▶ [Activity]
The lines to return are those below that contain the word "keeps".

[[ Entries provided, beginning ]]

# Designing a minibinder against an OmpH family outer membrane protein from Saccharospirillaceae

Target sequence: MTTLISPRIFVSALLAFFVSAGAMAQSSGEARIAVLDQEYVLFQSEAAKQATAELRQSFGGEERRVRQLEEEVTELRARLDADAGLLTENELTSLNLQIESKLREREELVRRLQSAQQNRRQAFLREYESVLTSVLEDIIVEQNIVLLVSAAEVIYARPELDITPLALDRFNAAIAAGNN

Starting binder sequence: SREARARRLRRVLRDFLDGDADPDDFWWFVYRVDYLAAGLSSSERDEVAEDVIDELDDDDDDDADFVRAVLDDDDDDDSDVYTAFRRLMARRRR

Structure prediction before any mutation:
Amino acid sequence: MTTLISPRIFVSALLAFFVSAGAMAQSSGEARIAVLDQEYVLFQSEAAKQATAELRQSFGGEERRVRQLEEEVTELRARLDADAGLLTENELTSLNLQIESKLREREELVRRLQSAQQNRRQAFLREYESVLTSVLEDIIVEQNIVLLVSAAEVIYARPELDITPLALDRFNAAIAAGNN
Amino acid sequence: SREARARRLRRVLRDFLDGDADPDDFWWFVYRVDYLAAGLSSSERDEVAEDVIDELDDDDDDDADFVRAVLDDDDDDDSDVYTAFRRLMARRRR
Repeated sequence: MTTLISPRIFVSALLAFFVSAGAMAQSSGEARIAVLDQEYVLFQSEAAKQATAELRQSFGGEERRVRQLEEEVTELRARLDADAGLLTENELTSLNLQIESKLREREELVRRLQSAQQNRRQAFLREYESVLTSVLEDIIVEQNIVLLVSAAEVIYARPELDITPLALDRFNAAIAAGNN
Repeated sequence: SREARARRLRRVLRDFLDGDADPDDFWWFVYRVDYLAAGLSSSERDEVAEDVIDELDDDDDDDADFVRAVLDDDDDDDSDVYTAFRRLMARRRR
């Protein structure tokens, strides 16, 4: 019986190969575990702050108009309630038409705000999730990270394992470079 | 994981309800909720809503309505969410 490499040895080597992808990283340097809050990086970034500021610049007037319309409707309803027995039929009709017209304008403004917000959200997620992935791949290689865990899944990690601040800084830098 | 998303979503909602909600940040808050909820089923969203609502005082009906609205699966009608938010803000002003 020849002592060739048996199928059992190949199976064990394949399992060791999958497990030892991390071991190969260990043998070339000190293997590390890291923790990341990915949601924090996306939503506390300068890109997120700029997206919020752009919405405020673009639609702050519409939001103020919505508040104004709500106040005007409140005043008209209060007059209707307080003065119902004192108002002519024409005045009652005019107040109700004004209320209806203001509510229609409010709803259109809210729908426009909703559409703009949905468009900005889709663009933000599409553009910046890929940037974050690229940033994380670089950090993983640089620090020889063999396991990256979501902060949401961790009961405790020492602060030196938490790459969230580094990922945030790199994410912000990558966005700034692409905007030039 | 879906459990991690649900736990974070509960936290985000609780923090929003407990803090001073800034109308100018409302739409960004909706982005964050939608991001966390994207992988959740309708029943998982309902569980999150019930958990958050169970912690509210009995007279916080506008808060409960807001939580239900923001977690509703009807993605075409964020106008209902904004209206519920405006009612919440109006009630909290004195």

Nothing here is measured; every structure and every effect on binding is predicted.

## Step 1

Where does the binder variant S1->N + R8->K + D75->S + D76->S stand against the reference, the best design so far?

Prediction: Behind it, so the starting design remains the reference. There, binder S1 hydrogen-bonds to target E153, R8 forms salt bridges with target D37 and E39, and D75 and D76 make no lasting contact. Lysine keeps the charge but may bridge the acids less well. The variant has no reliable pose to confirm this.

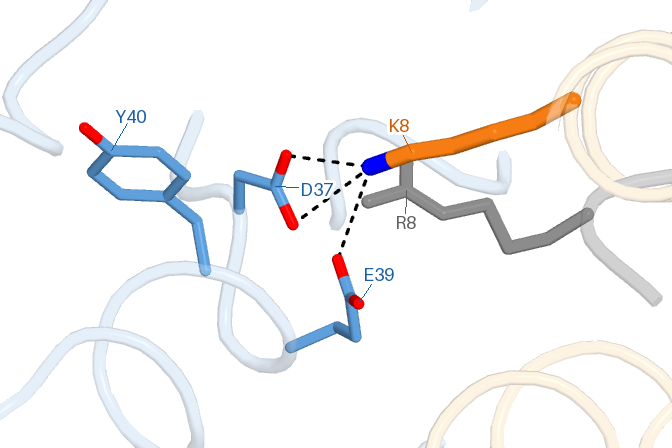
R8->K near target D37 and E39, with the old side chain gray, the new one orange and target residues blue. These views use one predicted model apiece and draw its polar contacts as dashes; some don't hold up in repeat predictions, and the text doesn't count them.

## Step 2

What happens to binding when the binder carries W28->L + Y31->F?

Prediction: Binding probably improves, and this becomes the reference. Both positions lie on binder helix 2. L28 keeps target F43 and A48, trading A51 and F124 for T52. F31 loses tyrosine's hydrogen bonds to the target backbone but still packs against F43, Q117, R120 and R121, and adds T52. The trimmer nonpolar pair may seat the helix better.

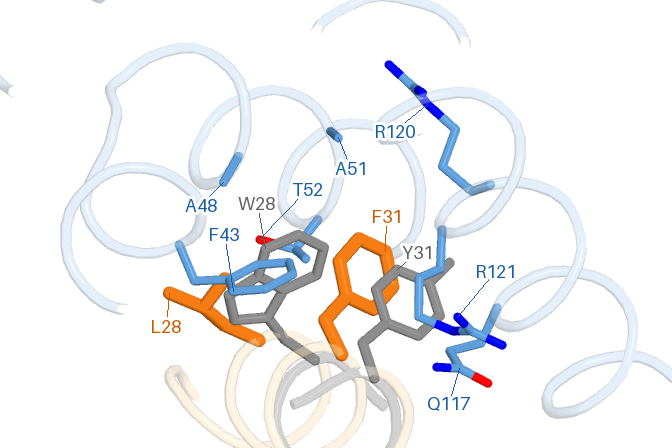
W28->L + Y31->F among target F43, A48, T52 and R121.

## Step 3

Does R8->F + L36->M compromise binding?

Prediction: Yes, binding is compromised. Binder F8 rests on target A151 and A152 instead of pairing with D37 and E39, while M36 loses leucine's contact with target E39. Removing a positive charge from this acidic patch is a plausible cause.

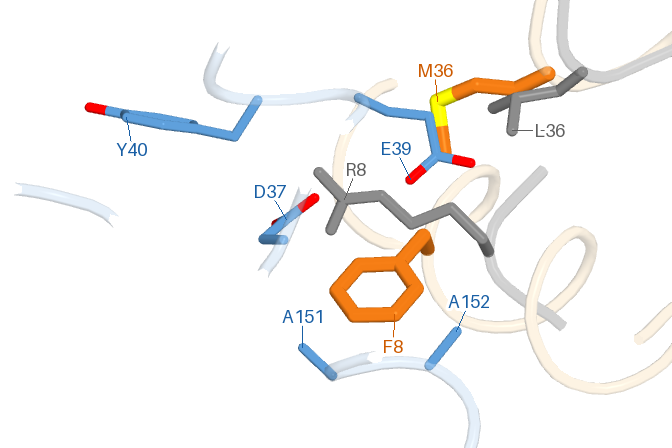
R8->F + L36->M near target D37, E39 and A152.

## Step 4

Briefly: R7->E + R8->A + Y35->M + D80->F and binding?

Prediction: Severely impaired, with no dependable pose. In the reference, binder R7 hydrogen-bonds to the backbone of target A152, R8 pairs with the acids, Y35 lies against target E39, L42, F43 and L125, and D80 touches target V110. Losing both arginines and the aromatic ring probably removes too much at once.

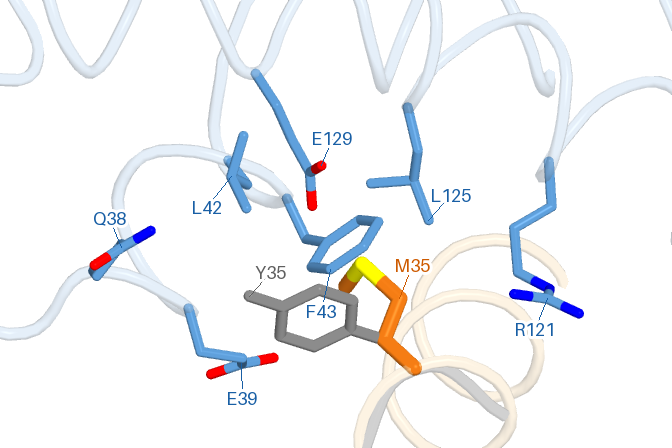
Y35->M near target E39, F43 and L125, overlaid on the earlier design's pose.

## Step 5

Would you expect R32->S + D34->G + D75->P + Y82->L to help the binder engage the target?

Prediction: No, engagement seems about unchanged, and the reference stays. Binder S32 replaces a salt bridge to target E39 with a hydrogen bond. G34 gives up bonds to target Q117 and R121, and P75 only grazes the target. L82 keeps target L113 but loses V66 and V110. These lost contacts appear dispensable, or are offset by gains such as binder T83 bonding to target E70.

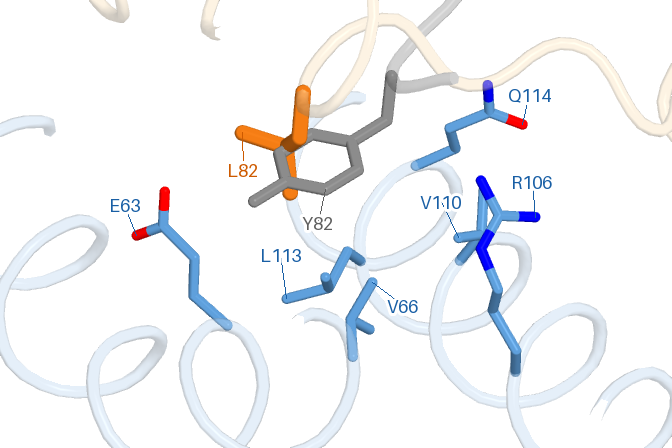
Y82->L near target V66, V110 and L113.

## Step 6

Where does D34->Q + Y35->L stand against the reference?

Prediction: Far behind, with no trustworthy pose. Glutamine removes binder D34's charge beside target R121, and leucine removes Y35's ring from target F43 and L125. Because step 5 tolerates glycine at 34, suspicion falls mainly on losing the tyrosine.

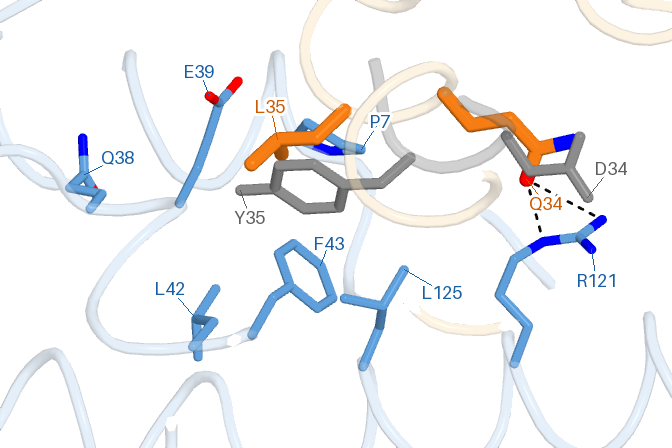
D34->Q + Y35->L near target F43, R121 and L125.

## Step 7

[[ Entries provided, end ]]

▶ [Output below]
Prediction: Behind it, so the starting design remains the reference. There, binder S1 hydrogen-bonds to target E153, R8 forms salt bridges with target D37 and E39, and D75 and D76 make no lasting contact. Lysine keeps the charge but may bridge the acids less well. The variant has no reliable pose to confirm this.
Prediction: Binding probably improves, and this becomes the reference. Both positions lie on binder helix 2. L28 keeps target F43 and A48, trading A51 and F124 for T52. F31 loses tyrosine's hydrogen bonds to the target backbone but still packs against F43, Q117, R120 and R121, and adds T52. The trimmer nonpolar pair may seat the helix better.
Prediction: No, engagement seems about unchanged, and the reference stays. Binder S32 replaces a salt bridge to target E39 with a hydrogen bond. G34 gives up bonds to target Q117 and R121, and P75 only grazes the target. L82 keeps target L113 but loses V66 and V110. These lost contacts appear dispensable, or are offset by gains such as binder T83 bonding to target E70.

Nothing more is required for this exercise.